**How to complete this task**
Would you repeat each line below exactly, without the pictures?

**Given entries**
#####

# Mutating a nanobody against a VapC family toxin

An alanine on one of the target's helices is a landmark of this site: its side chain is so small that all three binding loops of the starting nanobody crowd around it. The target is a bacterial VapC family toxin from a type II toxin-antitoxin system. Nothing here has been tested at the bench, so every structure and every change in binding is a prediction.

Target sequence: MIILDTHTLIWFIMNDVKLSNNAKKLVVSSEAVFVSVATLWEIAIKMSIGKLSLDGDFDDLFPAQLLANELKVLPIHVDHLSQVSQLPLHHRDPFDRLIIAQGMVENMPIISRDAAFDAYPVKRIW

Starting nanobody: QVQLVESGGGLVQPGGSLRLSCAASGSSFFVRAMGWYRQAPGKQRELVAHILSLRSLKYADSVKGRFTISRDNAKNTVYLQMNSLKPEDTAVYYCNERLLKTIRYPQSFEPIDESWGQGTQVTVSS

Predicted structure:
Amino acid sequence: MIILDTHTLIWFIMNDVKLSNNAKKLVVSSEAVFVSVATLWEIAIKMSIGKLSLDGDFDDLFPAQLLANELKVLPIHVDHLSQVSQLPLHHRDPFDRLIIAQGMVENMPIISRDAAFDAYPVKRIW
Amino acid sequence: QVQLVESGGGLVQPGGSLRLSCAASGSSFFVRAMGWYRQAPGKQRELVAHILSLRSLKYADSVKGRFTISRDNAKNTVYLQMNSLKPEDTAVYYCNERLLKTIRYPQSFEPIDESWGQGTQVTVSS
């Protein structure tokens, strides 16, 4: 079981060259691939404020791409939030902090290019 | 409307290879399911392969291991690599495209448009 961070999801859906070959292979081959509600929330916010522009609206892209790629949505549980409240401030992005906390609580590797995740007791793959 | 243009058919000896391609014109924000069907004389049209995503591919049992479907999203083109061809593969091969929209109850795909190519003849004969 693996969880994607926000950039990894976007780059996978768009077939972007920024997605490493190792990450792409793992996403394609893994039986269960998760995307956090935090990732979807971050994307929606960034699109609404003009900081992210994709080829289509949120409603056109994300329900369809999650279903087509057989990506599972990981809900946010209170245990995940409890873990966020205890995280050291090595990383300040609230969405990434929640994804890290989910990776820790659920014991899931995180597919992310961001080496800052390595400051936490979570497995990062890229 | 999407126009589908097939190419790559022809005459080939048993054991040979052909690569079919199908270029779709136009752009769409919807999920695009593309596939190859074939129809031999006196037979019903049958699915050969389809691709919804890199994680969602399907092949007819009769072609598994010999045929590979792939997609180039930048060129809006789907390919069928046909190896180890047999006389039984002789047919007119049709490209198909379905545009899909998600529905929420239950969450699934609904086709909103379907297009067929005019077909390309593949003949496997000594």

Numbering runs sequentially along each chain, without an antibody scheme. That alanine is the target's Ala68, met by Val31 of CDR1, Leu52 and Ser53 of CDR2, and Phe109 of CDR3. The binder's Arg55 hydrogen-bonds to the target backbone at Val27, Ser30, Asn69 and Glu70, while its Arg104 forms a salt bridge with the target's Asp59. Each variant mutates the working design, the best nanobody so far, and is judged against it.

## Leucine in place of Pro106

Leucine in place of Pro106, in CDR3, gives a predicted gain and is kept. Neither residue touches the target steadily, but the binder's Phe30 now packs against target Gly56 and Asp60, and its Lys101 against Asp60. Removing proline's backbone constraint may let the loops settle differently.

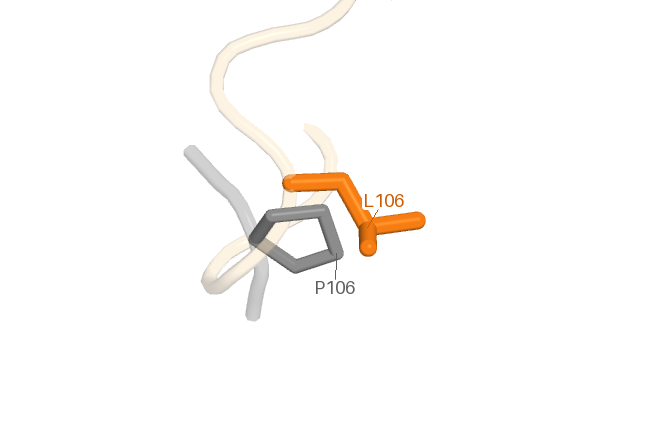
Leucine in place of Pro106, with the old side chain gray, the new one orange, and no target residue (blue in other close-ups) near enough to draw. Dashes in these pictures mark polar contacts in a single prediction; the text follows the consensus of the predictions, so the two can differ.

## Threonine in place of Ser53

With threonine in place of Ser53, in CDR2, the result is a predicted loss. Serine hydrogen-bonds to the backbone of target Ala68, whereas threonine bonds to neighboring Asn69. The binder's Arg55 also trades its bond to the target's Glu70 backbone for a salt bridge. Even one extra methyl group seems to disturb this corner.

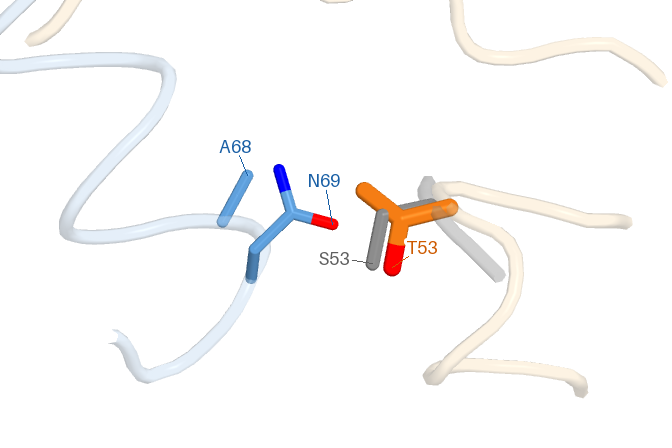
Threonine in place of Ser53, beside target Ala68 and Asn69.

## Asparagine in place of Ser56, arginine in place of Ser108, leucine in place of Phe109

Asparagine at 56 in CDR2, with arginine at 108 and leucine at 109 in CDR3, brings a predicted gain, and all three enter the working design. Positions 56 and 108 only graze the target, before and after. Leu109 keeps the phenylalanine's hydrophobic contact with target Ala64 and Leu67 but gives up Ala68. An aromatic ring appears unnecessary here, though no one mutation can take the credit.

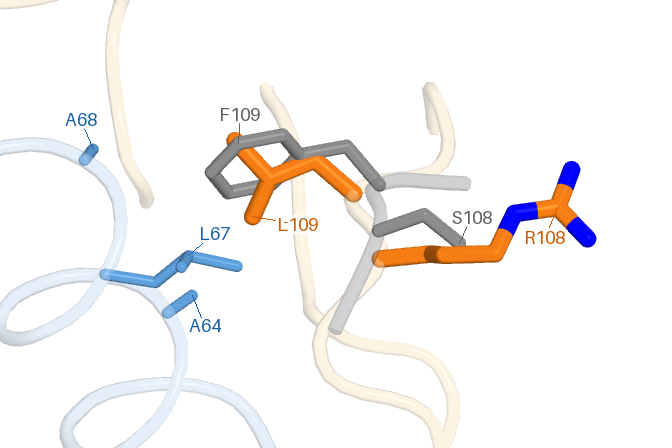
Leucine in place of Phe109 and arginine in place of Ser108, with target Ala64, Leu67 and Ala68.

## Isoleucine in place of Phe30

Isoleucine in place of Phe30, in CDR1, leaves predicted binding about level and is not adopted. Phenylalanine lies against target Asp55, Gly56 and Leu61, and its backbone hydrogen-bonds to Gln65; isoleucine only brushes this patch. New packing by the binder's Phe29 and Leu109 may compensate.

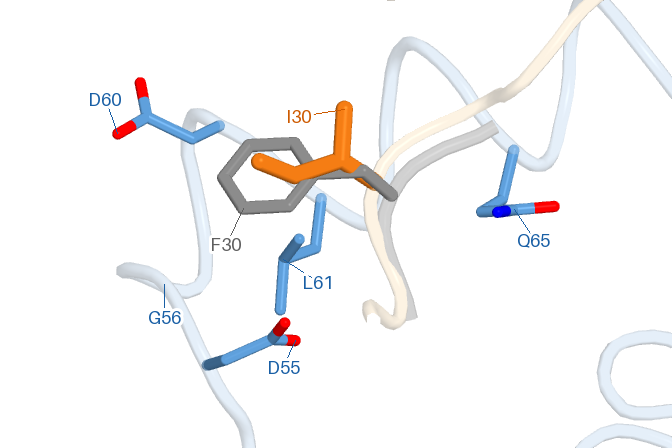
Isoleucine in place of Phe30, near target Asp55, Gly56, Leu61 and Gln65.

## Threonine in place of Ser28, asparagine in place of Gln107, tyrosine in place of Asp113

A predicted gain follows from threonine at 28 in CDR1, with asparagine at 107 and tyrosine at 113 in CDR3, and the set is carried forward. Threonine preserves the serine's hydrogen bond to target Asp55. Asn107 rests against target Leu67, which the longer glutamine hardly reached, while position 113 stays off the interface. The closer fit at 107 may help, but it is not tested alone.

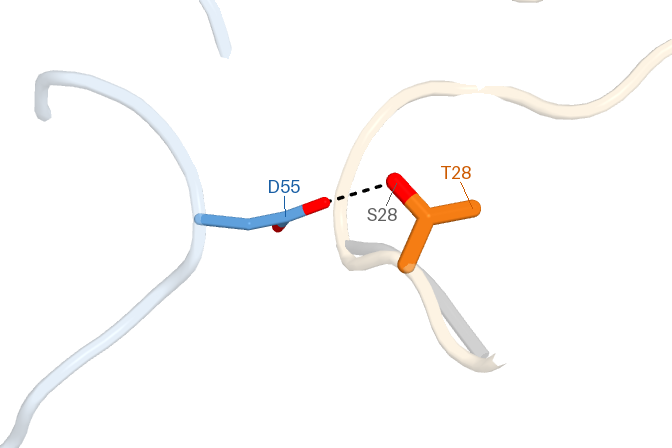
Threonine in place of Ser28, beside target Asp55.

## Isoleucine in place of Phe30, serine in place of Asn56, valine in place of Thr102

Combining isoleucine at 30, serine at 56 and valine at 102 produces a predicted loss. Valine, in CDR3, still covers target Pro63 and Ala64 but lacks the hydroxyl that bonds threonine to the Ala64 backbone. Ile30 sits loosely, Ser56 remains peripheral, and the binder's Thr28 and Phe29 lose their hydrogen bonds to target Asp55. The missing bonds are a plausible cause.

#####

**Completed exercise**
# Mutating a nanobody against a VapC family toxin

An alanine on one of the target's helices is a landmark of this site: its side chain is so small that all three binding loops of the starting nanobody crowd around it. The target is a bacterial VapC family toxin from a type II toxin-antitoxin system. Nothing here has been tested at the bench, so every structure and every change in binding is a prediction.

Target sequence: MIILDTHTLIWFIMNDVKLSNNAKKLVVSSEAVFVSVATLWEIAIKMSIGKLSLDGDFDDLFPAQLLANELKVLPIHVDHLSQVSQLPLHHRDPFDRLIIAQGMVENMPIISRDAAFDAYPVKRIW

Starting nanobody: QVQLVESGGGLVQPGGSLRLSCAASGSSFFVRAMGWYRQAPGKQRELVAHILSLRSLKYADSVKGRFTISRDNAKNTVYLQMNSLKPEDTAVYYCNERLLKTIRYPQSFEPIDESWGQGTQVTVSS

Predicted structure:
Amino acid sequence: MIILDTHTLIWFIMNDVKLSNNAKKLVVSSEAVFVSVATLWEIAIKMSIGKLSLDGDFDDLFPAQLLANELKVLPIHVDHLSQVSQLPLHHRDPFDRLIIAQGMVENMPIISRDAAFDAYPVKRIW
Amino acid sequence: QVQLVESGGGLVQPGGSLRLSCAASGSSFFVRAMGWYRQAPGKQRELVAHILSLRSLKYADSVKGRFTISRDNAKNTVYLQMNSLKPEDTAVYYCNERLLKTIRYPQSFEPIDESWGQGTQVTVSS
């Protein structure tokens, strides 16, 4: 079981060259691939404020791409939030902090290019 | 409307290879399911392969291991690599495209448009 961070999801859906070959292979081959509600929330916010522009609206892209790629949505549980409240401030992005906390609580590797995740007791793959 | 243009058919000896391609014109924000069907004389049209995503591919049992479907999203083109061809593969091969929209109850795909190519003849004969 693996969880994607926000950039990894976007780059996978768009077939972007920024997605490493190792990450792409793992996403394609893994039986269960998760995307956090935090990732979807971050994307929606960034699109609404003009900081992210994709080829289509949120409603056109994300329900369809999650279903087509057989990506599972990981809900946010209170245990995940409890873990966020205890995280050291090595990383300040609230969405990434929640994804890290989910990776820790659920014991899931995180597919992310961001080496800052390595400051936490979570497995990062890229 | 999407126009589908097939190419790559022809005459080939048993054991040979052909690569079919199908270029779709136009752009769409919807999920695009593309596939190859074939129809031999006196037979019903049958699915050969389809691709919804890199994680969602399907092949007819009769072609598994010999045929590979792939997609180039930048060129809006789907390919069928046909190896180890047999006389039984002789047919007119049709490209198909379905545009899909998600529905929420239950969450699934609904086709909103379907297009067929005019077909390309593949003949496997000594």

Numbering runs sequentially along each chain, without an antibody scheme. That alanine is the target's Ala68, met by Val31 of CDR1, Leu52 and Ser53 of CDR2, and Phe109 of CDR3. The binder's Arg55 hydrogen-bonds to the target backbone at Val27, Ser30, Asn69 and Glu70, while its Arg104 forms a salt bridge with the target's Asp59. Each variant mutates the working design, the best nanobody so far, and is judged against it.

## Leucine in place of Pro106

Leucine in place of Pro106, in CDR3, gives a predicted gain and is kept. Neither residue touches the target steadily, but the binder's Phe30 now packs against target Gly56 and Asp60, and its Lys101 against Asp60. Removing proline's backbone constraint may let the loops settle differently.

Leucine in place of Pro106, with the old side chain gray, the new one orange, and no target residue (blue in other close-ups) near enough to draw. Dashes in these pictures mark polar contacts in a single prediction; the text follows the consensus of the predictions, so the two can differ.

## Threonine in place of Ser53

With threonine in place of Ser53, in CDR2, the result is a predicted loss. Serine hydrogen-bonds to the backbone of target Ala68, whereas threonine bonds to neighboring Asn69. The binder's Arg55 also trades its bond to the target's Glu70 backbone for a salt bridge. Even one extra methyl group seems to disturb this corner.

Threonine in place of Ser53, beside target Ala68 and Asn69.

## Asparagine in place of Ser56, arginine in place of Ser108, leucine in place of Phe109

Asparagine at 56 in CDR2, with arginine at 108 and leucine at 109 in CDR3, brings a predicted gain, and all three enter the working design. Positions 56 and 108 only graze the target, before and after. Leu109 keeps the phenylalanine's hydrophobic contact with target Ala64 and Leu67 but gives up Ala68. An aromatic ring appears unnecessary here, though no one mutation can take the credit.

Leucine in place of Phe109 and arginine in place of Ser108, with target Ala64, Leu67 and Ala68.

## Isoleucine in place of Phe30

Isoleucine in place of Phe30, in CDR1, leaves predicted binding about level and is not adopted. Phenylalanine lies against target Asp55, Gly56 and Leu61, and its backbone hydrogen-bonds to Gln65; isoleucine only brushes this patch. New packing by the binder's Phe29 and Leu109 may compensate.

Isoleucine in place of Phe30, near target Asp55, Gly56, Leu61 and Gln65.

## Threonine in place of Ser28, asparagine in place of Gln107, tyrosine in place of Asp113

A predicted gain follows from threonine at 28 in CDR1, with asparagine at 107 and tyrosine at 113 in CDR3, and the set is carried forward. Threonine preserves the serine's hydrogen bond to target Asp55. Asn107 rests against target Leu67, which the longer glutamine hardly reached, while position 113 stays off the interface. The closer fit at 107 may help, but it is not tested alone.

Threonine in place of Ser28, beside target Asp55.

## Isoleucine in place of Phe30, serine in place of Asn56, valine in place of Thr102

Combining isoleucine at 30, serine at 56 and valine at 102 produces a predicted loss. Valine, in CDR3, still covers target Pro63 and Ala64 but lacks the hydroxyl that bonds threonine to the Ala64 backbone. Ile30 sits loosely, Ser56 remains peripheral, and the binder's Thr28 and Phe29 lose their hydrogen bonds to target Asp55. The missing bonds are a plausible cause.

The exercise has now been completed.